В Византии святыми становились уже при жизни, считалось, что праведники могут как-то влиять на текущие события. Здесь было много художников. Вообще портрет широко распространился в светском искусстве ранней Византии, особенно изображения императоров. Традиция создания иконы во многом восходит к императорскому портрету, от изображения императоров-богов с их нимбом был один шаг до икон богов-императоров. Нельзя не учитывать и характерного для поздней античности своеобразия восприятия иконы как символа.

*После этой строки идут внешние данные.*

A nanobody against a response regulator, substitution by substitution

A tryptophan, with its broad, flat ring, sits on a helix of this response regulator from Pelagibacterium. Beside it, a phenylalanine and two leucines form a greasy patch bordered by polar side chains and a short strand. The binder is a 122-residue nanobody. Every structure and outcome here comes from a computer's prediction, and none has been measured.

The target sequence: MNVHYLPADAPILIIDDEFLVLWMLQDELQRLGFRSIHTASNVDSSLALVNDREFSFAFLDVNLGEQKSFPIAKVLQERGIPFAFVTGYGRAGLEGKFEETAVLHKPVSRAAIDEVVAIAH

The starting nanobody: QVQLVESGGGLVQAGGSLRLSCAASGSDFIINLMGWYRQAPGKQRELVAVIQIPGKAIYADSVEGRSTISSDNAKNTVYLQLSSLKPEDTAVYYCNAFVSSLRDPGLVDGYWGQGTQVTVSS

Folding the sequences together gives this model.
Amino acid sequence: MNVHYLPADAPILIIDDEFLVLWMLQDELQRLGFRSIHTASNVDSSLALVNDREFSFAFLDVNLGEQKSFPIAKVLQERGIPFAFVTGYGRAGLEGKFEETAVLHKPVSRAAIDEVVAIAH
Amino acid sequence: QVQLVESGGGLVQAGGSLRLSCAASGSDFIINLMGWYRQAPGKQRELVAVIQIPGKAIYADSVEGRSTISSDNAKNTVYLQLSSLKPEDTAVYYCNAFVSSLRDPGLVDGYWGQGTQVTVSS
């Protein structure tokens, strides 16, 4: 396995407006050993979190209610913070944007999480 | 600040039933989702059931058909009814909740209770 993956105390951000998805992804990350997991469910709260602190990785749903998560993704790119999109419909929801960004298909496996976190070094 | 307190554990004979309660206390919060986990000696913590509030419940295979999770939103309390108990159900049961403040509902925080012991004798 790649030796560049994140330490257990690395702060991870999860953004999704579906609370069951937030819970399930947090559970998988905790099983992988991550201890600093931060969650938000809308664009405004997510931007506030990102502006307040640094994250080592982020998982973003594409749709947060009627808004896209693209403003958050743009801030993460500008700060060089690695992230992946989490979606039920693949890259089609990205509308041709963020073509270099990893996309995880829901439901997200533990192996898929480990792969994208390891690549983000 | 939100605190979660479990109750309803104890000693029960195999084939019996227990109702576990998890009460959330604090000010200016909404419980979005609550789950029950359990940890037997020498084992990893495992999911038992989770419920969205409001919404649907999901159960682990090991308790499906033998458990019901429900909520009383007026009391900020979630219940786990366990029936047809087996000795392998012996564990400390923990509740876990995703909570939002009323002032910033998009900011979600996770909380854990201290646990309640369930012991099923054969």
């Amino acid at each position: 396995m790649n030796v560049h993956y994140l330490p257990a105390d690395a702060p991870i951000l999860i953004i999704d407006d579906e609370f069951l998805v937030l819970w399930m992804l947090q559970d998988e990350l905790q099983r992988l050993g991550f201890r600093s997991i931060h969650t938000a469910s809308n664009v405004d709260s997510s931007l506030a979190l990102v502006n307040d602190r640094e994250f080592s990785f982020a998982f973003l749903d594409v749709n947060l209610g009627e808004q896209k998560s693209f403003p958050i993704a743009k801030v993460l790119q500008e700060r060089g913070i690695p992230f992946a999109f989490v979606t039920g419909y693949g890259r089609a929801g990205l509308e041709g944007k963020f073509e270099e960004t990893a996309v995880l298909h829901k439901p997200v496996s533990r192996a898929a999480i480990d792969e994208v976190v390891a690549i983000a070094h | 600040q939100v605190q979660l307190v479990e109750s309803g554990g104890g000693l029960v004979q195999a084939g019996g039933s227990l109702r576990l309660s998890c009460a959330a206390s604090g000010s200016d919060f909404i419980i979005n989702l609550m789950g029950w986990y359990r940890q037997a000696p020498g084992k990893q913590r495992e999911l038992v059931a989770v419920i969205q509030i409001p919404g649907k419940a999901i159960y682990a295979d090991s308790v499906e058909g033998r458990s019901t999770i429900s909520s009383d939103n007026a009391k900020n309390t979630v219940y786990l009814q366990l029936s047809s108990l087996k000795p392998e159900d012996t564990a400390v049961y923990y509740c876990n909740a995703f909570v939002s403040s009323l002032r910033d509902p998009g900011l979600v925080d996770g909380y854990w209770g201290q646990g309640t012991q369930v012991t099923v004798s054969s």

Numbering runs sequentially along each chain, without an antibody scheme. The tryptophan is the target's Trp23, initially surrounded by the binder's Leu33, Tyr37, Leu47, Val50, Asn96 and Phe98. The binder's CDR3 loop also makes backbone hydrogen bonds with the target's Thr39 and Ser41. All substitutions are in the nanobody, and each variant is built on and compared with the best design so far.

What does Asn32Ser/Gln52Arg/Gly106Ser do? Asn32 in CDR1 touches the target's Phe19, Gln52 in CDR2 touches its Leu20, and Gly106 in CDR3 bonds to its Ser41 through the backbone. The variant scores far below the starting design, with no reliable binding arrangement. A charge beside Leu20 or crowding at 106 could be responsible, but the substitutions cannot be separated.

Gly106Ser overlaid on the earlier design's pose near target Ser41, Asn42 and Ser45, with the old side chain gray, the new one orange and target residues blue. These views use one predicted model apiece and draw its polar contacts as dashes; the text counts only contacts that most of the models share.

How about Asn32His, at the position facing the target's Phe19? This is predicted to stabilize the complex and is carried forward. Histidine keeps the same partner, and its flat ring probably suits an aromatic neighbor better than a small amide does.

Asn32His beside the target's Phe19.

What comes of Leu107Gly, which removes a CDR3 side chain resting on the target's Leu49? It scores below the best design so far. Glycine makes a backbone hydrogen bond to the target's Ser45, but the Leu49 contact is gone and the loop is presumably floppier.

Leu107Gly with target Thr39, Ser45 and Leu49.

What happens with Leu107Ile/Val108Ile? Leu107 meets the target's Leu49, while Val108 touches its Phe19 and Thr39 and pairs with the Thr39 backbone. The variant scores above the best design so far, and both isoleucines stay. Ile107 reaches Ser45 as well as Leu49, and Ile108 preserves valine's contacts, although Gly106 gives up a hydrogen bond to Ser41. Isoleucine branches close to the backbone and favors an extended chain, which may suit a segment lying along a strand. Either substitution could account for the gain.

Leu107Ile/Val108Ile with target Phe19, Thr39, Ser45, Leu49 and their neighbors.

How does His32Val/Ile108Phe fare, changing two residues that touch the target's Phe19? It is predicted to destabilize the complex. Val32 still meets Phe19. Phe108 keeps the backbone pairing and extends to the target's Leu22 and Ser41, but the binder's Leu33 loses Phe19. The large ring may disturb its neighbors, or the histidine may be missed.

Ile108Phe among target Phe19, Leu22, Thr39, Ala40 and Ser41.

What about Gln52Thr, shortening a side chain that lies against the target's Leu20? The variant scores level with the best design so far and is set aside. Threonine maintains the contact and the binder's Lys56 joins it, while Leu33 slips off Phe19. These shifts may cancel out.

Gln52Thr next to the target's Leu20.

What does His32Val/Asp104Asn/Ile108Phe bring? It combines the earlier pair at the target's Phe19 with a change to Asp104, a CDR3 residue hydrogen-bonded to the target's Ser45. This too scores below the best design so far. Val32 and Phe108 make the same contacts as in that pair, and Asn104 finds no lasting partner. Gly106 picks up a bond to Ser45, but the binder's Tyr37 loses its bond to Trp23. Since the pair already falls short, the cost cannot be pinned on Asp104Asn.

VII век не только стал временем массового распространения культа святых, локальных защитников и покровителей, но и способствовал распространению веры в — чудотворные иконы, чудодейственную силу мощей и реликвий. Это было выгодно церкви и монастырям и приносило им дополнительные доходы. Существовала и общественно-политическая сторона проблемы. Культ икон и мощей необычайно увеличивал авторитет церкви и монастырей, использовался ими для формирования общественного мнения. Неудивительно, что самыми ярыми сторонниками иконопочитания стали городское монашество и духовенство. Иконопочитание облегчало им борьбу за свои интересы: ведь монастырь являлся учреждением, которое присваивало крестьянские земли, издавна эксплуатировало рабов и колонов. Богатая городская церковь с ее пышным культом, множеством реликвий и икон была одновременно и своеобразным символом угнетения в глазах крестьянства. Эти идеи нашли отражение в его идеологии, в частности в павликианстве, которое начинает распространяться в византийской деревне в VII веке.

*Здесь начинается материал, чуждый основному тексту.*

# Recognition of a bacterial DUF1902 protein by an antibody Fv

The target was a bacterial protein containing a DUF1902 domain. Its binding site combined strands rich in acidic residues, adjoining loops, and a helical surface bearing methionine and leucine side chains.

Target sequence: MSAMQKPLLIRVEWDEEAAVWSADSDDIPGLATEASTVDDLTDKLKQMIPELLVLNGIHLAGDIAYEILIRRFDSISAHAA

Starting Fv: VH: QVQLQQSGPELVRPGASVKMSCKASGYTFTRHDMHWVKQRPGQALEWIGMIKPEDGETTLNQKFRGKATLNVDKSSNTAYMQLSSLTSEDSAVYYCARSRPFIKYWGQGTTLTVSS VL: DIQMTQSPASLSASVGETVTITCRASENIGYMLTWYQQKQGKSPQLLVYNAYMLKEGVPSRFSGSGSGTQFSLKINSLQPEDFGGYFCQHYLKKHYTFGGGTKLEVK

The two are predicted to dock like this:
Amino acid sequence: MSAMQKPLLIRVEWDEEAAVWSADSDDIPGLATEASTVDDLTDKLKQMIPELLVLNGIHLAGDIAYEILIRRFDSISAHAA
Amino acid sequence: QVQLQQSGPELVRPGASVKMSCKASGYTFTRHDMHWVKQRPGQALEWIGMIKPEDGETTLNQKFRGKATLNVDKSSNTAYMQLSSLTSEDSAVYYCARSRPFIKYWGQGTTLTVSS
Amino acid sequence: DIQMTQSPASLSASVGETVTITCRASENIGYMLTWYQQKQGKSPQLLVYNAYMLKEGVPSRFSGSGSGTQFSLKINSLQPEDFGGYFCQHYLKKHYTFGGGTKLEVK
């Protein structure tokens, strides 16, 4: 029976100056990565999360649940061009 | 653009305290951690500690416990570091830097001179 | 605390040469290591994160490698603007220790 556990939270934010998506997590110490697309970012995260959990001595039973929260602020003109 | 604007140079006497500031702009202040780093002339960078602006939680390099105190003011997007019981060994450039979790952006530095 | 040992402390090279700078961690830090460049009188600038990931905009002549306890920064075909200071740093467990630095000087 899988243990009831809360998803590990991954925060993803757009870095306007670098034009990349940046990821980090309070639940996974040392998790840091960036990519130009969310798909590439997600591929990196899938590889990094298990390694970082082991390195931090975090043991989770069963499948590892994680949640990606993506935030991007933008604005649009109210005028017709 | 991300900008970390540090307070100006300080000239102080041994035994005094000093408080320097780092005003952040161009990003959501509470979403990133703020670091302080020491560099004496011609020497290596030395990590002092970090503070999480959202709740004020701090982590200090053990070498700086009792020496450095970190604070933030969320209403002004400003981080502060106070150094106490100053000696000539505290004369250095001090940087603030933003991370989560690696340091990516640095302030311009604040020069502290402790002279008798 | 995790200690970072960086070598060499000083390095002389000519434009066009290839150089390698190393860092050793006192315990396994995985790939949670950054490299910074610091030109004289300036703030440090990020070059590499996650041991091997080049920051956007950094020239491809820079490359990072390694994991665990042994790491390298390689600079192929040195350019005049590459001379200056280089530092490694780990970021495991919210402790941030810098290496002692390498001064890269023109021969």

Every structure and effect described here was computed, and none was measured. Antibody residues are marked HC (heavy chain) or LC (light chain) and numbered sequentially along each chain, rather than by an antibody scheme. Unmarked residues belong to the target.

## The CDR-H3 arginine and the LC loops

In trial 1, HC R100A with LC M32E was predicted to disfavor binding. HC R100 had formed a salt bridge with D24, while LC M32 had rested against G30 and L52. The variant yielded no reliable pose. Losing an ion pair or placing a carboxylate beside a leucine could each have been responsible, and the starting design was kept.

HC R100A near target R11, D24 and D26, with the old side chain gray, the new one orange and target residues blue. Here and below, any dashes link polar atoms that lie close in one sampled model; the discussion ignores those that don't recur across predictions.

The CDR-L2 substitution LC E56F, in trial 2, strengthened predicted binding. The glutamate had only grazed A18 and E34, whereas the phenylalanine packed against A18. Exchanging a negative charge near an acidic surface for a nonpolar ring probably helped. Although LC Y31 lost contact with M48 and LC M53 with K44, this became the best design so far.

Картину развития павликианского движения, особенно на ранних его этапах, воссоздать трудно, а тем более выявить его конкретные связи с иконоборчеством. Основным источником сведений о павликианстве является «История павликиан» Петра Сицилийского (вторая половина IX века), который был послом императора Василия I к павликианам. Собственно павликианские произведения до нас не дошли. Если они и существовали, то, скорее всего, были уничтожены иконопочитателями. Вероятно, их было не так много, поскольку павликиане ограничивались устной пропагандой своих взглядов — проповедью, толкованием обычных текстов Евангелия. Более ранние сведения о них также принадлежат перу сторонников иконопочитания. Заклеймив павликианство как «манихейскую ересь» и продемонстрировав свое крайне отрицательное отношение к ней, они чаще всего отвергали ее с порога, не считая нужным опускаться до полемики. Они просто клеймили павликиан как еретиков, тем более что силы их были довольно быстро отвлечены на борьбу с иконоборцами. Можно говорить о несомненном влиянии на павликианство манихейства, но развивалось оно в Византии на собственной основе.

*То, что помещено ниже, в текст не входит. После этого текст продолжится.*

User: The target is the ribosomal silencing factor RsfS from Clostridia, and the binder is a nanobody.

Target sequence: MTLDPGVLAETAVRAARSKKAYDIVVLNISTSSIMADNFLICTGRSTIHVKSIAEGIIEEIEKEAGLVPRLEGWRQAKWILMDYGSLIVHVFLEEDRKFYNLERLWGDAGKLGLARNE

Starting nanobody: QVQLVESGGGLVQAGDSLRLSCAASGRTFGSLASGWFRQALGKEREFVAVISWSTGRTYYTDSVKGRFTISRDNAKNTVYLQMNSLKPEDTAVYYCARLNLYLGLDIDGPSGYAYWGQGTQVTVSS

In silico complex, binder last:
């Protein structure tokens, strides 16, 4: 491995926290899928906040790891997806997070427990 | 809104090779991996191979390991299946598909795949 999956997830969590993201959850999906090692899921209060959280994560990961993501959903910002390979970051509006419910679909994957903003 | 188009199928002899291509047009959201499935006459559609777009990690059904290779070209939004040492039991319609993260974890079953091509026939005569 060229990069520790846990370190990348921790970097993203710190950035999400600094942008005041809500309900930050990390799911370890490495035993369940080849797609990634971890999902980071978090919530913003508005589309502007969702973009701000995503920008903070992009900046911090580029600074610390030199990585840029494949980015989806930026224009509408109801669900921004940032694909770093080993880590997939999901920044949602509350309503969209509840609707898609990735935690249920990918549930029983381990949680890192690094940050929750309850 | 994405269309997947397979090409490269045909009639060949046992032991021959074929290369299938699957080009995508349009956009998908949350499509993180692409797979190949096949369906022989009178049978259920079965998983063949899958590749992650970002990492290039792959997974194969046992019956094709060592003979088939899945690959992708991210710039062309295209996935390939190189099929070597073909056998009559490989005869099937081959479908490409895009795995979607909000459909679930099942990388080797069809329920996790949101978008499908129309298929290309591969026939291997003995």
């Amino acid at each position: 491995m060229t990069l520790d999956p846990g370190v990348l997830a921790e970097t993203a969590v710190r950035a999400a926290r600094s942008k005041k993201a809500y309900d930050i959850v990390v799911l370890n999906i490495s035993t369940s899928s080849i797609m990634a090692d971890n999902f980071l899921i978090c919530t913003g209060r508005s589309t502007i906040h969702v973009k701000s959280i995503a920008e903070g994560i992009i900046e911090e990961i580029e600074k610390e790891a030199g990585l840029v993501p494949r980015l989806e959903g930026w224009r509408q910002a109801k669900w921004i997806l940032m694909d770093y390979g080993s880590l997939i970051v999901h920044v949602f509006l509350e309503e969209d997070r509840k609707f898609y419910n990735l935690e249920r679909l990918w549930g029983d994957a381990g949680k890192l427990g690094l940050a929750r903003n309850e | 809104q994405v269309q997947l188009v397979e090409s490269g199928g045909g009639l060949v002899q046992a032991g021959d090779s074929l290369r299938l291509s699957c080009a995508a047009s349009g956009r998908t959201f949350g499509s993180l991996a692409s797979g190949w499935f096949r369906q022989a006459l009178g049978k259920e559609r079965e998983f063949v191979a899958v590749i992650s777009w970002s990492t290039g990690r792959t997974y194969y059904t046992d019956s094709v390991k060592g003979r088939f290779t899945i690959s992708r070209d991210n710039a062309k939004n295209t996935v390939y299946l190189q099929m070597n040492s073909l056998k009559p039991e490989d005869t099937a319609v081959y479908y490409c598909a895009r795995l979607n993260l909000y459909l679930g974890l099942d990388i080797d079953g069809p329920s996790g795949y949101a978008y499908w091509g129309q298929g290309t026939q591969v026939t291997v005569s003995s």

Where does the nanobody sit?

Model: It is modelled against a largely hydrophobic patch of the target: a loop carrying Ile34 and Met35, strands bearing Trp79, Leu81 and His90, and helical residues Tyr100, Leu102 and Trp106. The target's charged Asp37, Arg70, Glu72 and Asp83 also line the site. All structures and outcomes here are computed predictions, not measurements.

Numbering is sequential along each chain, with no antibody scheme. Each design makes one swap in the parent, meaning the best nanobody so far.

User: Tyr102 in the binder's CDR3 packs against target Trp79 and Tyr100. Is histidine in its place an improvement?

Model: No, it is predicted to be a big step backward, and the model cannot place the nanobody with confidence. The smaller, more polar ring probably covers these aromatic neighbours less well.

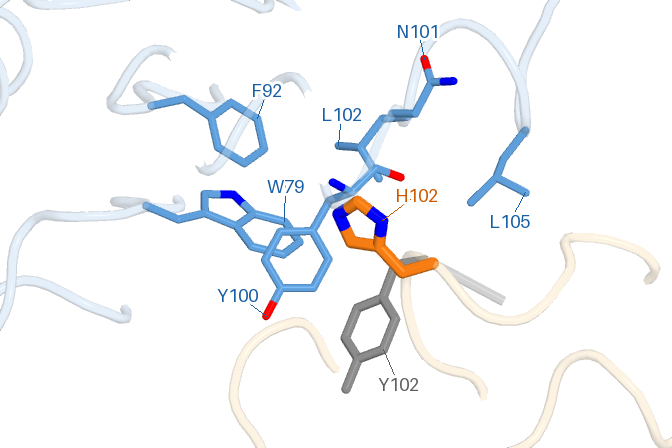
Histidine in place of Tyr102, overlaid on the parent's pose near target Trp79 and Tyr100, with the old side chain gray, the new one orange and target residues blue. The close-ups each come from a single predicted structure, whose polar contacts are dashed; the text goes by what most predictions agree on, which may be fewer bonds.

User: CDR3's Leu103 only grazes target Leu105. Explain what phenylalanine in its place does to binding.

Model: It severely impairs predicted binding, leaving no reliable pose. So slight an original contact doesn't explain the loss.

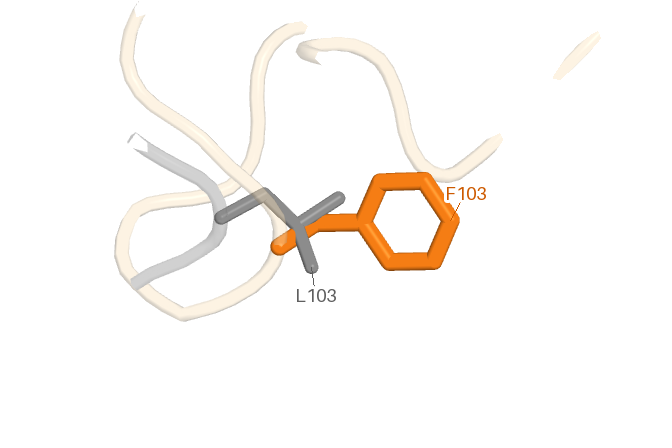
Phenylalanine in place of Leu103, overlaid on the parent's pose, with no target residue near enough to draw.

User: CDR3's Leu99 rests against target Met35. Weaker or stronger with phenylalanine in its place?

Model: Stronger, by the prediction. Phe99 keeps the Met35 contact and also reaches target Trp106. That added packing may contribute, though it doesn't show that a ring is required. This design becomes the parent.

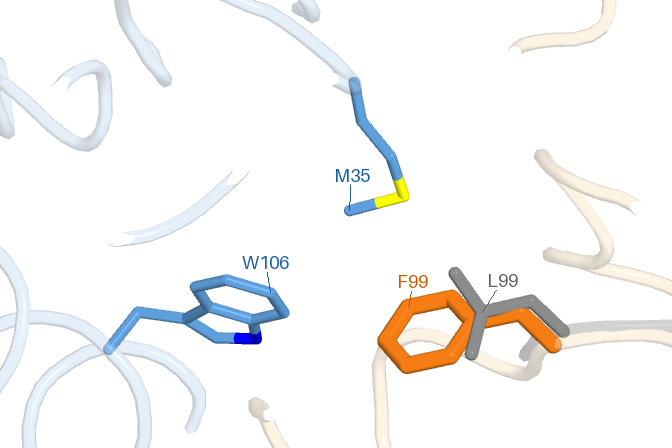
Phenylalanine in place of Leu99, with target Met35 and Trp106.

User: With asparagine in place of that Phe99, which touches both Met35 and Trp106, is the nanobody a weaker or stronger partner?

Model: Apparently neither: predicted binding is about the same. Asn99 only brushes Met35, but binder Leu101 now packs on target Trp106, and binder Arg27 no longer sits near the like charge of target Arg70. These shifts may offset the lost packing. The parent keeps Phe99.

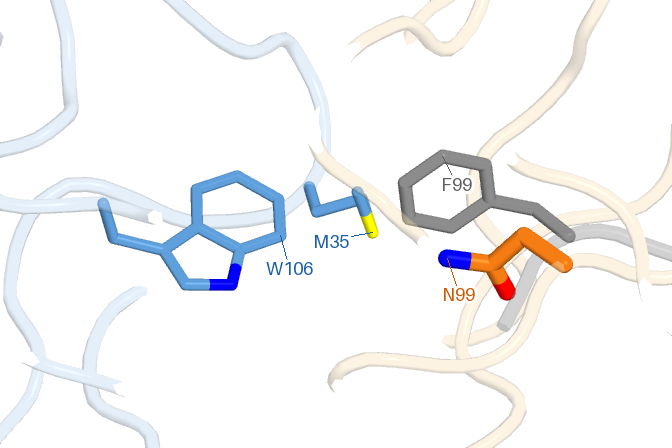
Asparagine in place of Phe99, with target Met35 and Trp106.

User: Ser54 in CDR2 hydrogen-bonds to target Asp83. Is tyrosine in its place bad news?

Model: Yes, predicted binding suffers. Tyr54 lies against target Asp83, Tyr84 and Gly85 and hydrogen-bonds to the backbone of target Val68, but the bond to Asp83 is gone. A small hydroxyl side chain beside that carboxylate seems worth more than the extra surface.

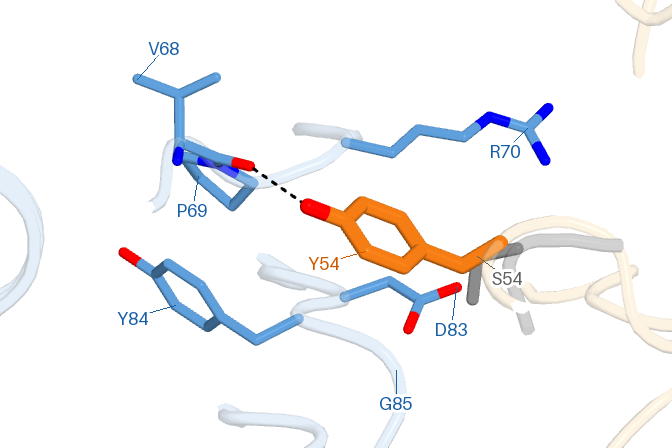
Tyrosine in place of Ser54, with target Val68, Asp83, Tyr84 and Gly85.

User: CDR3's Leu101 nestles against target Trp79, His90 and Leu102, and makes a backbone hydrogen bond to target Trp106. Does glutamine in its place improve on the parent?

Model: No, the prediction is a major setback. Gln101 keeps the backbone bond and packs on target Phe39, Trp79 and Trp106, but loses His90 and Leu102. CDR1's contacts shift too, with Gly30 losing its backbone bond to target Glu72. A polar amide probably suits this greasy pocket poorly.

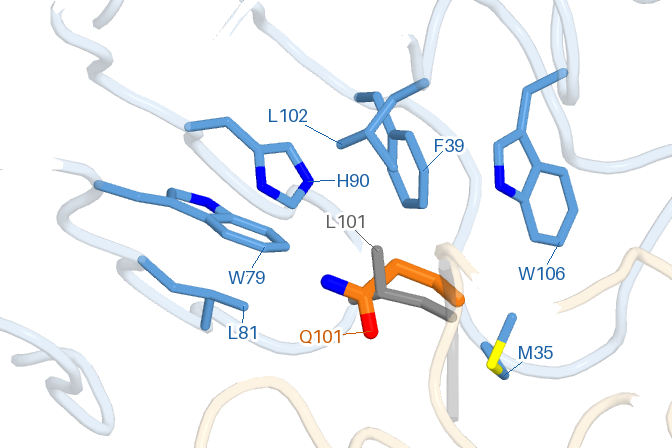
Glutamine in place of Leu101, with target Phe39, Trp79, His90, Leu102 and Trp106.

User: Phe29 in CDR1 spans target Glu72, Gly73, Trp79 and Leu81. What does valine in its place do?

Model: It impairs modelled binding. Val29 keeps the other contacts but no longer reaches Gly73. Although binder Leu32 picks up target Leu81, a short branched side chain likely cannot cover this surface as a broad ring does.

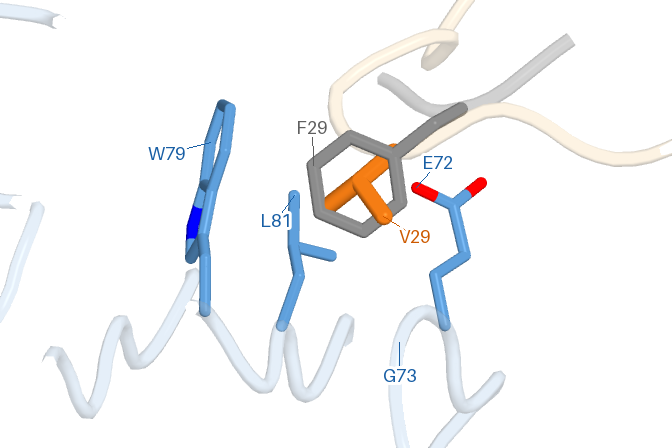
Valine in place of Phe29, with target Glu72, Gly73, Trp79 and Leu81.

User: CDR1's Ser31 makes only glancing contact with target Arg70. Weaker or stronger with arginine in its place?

Павликианство возрождало идеи и практику раннехристианских общин. Название свое они получили, поскольку считали себя прямыми последователями и исполнителями заповедей апостола Павла. В качестве священных книг павликиане признавали только Евангелия, освящавшие, по их мнению, идеи всеобщего равенства. Они проповедовали аскетизм, но не в таких крайних формах, как мессалиане. Как и большинство народных, демократических ересей, павликианское учение было дуалистическим. Их дуализм основывался на глубокой вере в извечную противоположность добра и зла, царства бога и царства сатаны, духа и плоти. Павликиане различали «отца небесного», которому в будущем будет принадлежать власть, и сатану, созданием которого является земной, материальный мир. Христа они признавали как проповедника и смелого борца, ставшего сыном божьим после своей мученической смерти. Таинств крещения и причащения, культа святых, поклонения иконам и кресту для них не существовало. Земные порядки представлялись им царством зла, сатаны, в том числе государство и церковь. Монашество, монастыри они рассматривали как «порождение дьявола».